Оставаться здесь и ждать, пока дом соизволит сожрать их? Медленно деградировать внутри пространственной петли, запертыми, отрезанными от дома и родных? Сидеть и смотреть, как дом, чем бы он ни был, пожирает ни в чём не повинных людей?
Оля вспомнила розовое детское платьице, и пальцы сами собой сжались на рукоятке ножа. Того, что она нашла на свалке среди сотен других вещей.
Отчаяние клокотало внутри, превращаясь в холодную, безнадёжную решимость.
— Я всё равно пойду и убью его. А потом, если начну превращаться в чудовище — покончу с собой.
— Эй, а ну стой, — ломанулся вслед за ней Женька. — С ума сошла?
— У нас что, есть выбор? — горько усмехнулась Оля. — Я видела достаточно. Больше в этом проклятом доме никто не умрёт. Кроме… ну, нас, может быть.
Она развернулась и уверенно зашагала вверх по лестнице. Если ему понадобится, он пойдёт за ней. Если нет… что ж, он и так здорово помог им всем — хоть до сих пор и не рассказал правды.
Женька нагнал её на середине пролёта. Какое-то время шёл рядом, ничего не говоря, и нарушил молчание, лишь когда они прошли половину второго этажа.
— Ты уверена, что у тебя получится?
— Думаю, — Оля скривила краешек губы в усмешке, — это вопрос доверия. Так ты со мной?
— Нет, блин, здесь останусь. А куда ещё? Только вперёд.
— Отлично. — Оля искоса посмотрела на одноклассника. — Жалко, правда, что я так и не узнаю, кто ты такой, но… есть вещи и поважнее. Пошли.
Она думала, что её голос задрожит и сорвётся, но ошиблась.
Дом негодующе скрипел, пока они поднимались вверх. Пол трясся, стены, как показалось Оле, ходили ходуном. Услышал, о чём они говорят, и не захотел для себя такого конца?

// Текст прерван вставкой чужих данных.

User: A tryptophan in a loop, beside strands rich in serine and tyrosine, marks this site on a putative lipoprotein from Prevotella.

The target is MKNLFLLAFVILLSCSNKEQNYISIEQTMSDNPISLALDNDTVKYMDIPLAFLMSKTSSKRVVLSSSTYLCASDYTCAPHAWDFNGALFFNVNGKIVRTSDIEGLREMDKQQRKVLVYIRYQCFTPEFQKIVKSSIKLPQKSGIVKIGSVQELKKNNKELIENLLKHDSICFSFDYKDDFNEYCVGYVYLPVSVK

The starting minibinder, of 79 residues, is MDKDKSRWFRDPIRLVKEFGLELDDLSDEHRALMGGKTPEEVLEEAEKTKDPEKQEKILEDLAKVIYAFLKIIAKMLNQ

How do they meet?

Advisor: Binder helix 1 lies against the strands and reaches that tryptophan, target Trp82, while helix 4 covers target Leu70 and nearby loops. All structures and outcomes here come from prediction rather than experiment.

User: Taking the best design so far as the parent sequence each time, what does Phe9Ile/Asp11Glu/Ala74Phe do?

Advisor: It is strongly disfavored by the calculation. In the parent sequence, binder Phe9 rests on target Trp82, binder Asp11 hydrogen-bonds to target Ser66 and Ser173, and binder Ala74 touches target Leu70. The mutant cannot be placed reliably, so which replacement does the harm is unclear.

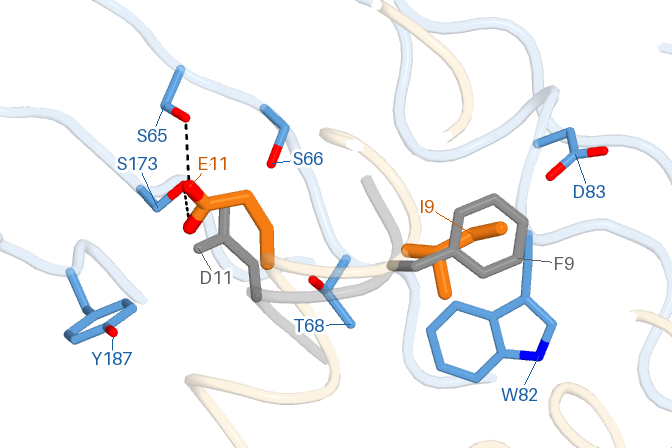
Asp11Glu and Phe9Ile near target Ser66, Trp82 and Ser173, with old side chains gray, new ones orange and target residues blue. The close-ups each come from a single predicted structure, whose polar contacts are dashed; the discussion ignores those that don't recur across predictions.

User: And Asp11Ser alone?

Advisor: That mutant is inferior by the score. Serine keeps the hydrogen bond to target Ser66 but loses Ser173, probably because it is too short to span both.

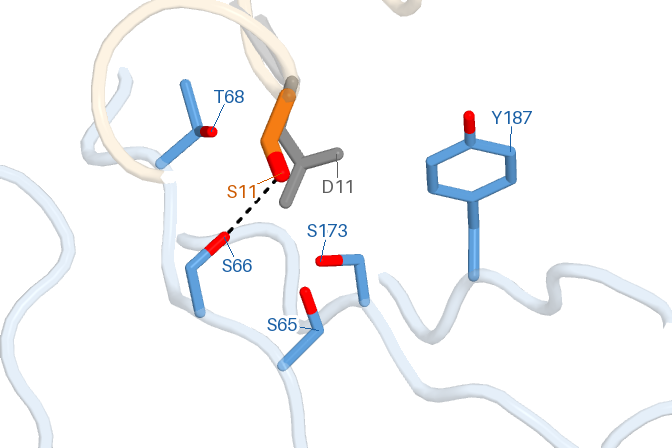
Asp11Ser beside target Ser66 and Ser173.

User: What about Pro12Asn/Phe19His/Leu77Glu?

В ноздри ударило резким запахом клубники: похоже, тени решили взяться за них всерьёз. Тело налилось свинцовой тяжестью, Олю потянуло к земле, как когда-то Стаську. Мысли двоились, троились, сбивали с толку. В голове взрывался калейдоскоп эмоций: ужас, злость, эйфория, усталость и снова ужас.